The national frictions and rivalries between the capitalist powers great and small are barriers to rational human development and measures to save the planet. But these rivalries – in extreme cases leading to wars – are part and parcel of the capitalist economic system itself. Power, prestige and privilege are the hallmarks of a system build on individual greed, profit and enrichment.

In summary, Marxists are not indifferent to the dangers of climate change. Far from it. Faced with the sombre predictions of writers like Jem Bendall, we are just as appalled – and as fearful – as the average activist in Extinction Rebellion. But we want to believe that there are tools available – in science, technology and human ingenuity – that would be available to tackle this and other social ills successfully. The problem is that these tools are not at the moment in the hands of rational people.

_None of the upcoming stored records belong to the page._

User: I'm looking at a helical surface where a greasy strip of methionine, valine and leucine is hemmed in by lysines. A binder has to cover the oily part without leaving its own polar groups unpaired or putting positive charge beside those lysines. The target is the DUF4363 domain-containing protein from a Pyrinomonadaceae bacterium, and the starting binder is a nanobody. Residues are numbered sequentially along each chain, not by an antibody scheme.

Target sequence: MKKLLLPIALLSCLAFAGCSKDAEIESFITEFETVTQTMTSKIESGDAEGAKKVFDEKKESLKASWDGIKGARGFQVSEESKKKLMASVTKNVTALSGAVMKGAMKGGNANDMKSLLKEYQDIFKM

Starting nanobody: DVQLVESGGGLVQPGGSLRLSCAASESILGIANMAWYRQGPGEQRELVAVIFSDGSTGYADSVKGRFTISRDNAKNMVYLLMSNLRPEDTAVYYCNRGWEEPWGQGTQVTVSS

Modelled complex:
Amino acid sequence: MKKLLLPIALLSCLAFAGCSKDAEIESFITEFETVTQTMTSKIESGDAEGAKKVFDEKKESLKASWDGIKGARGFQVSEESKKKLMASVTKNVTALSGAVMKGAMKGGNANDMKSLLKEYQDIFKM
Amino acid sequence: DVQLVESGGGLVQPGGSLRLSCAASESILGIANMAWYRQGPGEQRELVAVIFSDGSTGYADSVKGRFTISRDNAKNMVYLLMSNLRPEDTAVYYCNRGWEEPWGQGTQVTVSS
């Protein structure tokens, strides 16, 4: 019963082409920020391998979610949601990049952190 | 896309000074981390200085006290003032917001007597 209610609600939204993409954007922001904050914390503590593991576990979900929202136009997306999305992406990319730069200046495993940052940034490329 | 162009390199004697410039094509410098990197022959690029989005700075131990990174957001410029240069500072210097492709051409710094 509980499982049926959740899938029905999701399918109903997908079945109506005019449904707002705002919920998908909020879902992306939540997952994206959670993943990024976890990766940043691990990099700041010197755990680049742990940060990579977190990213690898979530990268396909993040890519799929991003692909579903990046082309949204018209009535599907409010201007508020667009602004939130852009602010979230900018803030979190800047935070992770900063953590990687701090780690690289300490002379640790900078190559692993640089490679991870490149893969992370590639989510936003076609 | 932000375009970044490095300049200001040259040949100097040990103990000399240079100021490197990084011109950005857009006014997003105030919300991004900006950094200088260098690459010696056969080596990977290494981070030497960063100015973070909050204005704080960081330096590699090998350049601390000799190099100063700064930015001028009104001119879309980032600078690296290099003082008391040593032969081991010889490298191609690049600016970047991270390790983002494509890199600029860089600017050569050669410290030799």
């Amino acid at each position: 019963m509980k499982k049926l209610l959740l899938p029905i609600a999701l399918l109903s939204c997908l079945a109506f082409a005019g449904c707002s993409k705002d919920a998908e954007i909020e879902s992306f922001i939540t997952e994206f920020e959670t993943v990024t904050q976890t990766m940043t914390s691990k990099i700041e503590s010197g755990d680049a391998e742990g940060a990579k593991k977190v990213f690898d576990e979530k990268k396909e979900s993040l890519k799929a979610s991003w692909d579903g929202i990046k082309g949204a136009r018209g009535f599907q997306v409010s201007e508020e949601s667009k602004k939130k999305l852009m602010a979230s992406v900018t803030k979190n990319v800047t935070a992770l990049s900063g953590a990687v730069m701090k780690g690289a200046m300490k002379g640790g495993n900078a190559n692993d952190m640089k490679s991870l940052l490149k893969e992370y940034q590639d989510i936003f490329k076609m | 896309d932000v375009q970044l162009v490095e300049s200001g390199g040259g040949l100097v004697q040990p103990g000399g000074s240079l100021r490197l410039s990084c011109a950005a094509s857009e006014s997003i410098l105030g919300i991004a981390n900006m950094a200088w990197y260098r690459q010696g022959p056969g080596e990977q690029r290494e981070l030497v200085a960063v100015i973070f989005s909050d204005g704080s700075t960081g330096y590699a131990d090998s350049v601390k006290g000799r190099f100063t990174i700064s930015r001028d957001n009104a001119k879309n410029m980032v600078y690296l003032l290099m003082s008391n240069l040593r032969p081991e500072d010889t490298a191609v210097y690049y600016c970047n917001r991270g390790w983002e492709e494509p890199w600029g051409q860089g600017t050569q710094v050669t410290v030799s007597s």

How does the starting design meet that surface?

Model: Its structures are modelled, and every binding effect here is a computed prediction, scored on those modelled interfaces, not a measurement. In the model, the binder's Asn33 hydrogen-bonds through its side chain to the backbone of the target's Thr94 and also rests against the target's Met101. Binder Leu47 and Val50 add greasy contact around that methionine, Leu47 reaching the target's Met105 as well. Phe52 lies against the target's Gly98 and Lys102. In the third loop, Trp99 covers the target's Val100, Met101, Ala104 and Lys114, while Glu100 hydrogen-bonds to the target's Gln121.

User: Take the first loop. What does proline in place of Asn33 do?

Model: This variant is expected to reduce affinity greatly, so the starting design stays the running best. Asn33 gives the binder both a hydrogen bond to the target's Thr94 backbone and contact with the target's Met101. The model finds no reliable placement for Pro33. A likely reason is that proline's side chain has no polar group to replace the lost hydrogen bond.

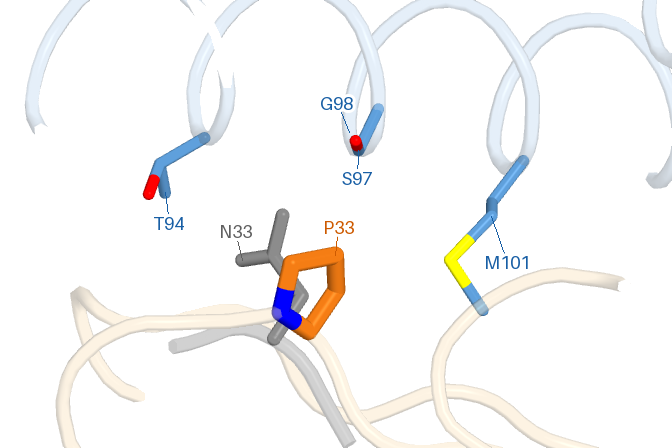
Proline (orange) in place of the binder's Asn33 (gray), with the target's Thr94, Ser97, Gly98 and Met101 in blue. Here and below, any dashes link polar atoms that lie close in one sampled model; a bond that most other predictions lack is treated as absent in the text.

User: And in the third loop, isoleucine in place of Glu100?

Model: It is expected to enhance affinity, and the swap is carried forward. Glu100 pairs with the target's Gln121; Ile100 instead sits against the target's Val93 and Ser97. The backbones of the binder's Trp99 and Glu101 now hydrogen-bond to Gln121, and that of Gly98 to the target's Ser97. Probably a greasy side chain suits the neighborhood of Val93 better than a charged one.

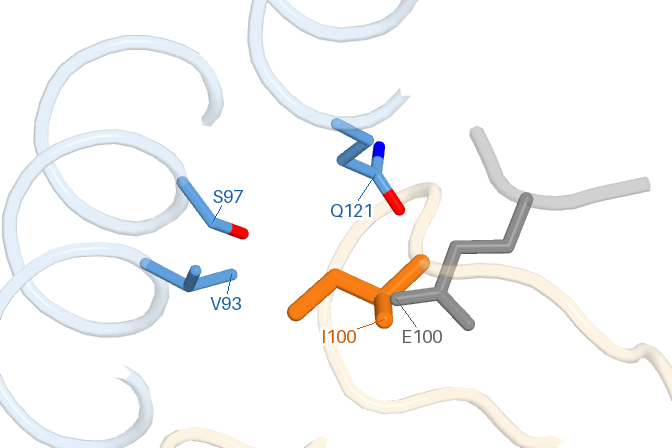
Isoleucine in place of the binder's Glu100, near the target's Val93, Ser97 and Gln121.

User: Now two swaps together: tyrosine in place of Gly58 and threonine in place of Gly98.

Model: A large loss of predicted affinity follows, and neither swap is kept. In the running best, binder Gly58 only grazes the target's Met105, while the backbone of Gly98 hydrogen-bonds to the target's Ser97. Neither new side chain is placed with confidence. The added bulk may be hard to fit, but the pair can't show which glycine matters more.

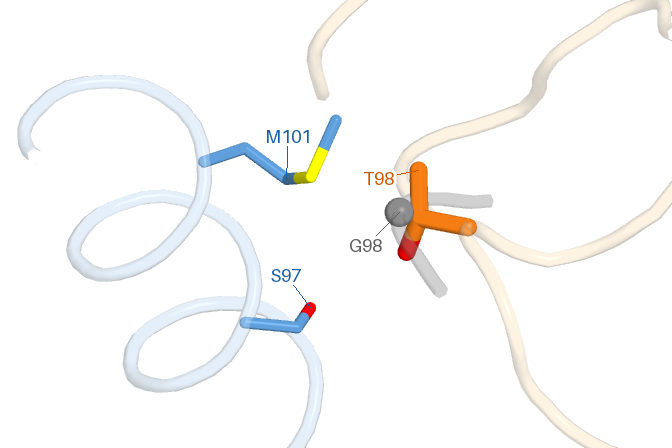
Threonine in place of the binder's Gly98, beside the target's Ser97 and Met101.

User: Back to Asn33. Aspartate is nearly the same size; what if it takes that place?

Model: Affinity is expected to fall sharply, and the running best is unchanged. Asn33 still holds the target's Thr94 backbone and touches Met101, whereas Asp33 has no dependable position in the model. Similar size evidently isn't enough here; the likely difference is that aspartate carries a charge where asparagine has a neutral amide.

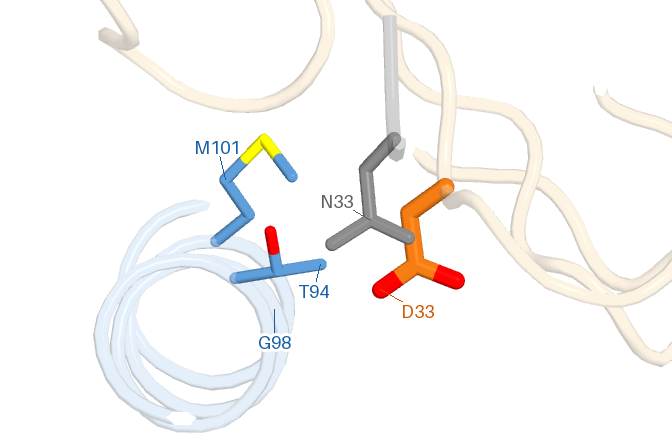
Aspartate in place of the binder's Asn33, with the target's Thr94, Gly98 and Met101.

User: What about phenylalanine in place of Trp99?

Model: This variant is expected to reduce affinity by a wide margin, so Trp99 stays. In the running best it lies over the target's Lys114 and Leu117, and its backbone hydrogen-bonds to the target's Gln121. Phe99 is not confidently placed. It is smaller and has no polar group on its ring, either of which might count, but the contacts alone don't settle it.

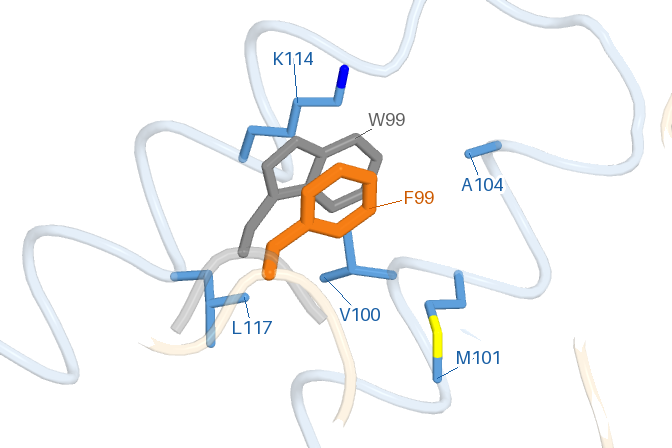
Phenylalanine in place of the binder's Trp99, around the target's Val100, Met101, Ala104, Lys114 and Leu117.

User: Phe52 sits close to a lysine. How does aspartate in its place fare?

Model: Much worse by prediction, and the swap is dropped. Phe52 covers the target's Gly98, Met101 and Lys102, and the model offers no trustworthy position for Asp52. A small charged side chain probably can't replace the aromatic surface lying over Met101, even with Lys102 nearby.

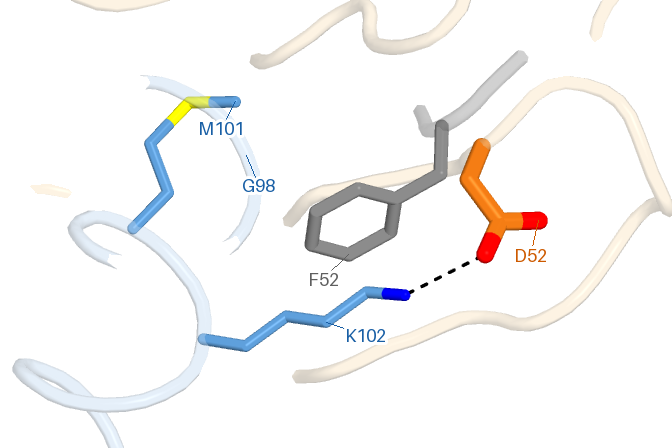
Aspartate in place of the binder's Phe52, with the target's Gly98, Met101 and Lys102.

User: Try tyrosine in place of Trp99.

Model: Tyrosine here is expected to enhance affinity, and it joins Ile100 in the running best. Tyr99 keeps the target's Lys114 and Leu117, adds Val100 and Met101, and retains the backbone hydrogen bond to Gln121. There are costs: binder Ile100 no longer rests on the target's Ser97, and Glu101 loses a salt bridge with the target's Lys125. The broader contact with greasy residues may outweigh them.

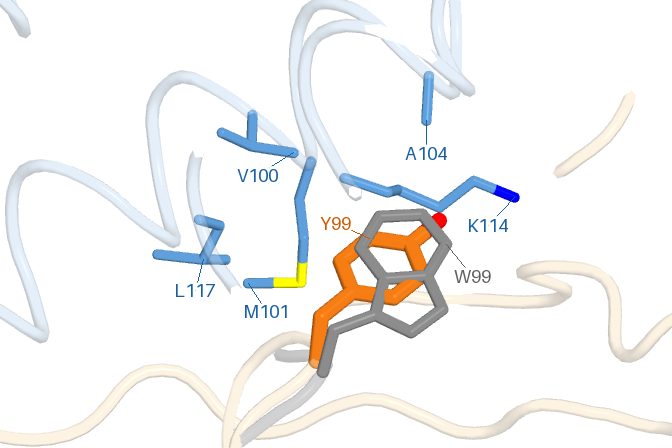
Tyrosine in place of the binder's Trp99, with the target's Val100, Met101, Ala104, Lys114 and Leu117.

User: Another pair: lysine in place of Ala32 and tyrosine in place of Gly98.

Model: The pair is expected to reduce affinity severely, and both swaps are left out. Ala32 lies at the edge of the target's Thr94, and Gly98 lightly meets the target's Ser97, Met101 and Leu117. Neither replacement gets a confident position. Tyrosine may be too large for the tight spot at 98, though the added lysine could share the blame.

They need to be.

We applaud the energy, enthusiasm and commitment of the activists in the Extinction Rebellion movement, but we would strongly urge its supporters and all ‘climate-change activists’ to join us in the labour and socialist movement. Join us in a somewhat different but more meaningful Rebellion – to get rid of the capitalist system, replace it with a socialist system based on democratic planning and ownership of national and international economies, and to put humanity in the position of being able to solve its problems.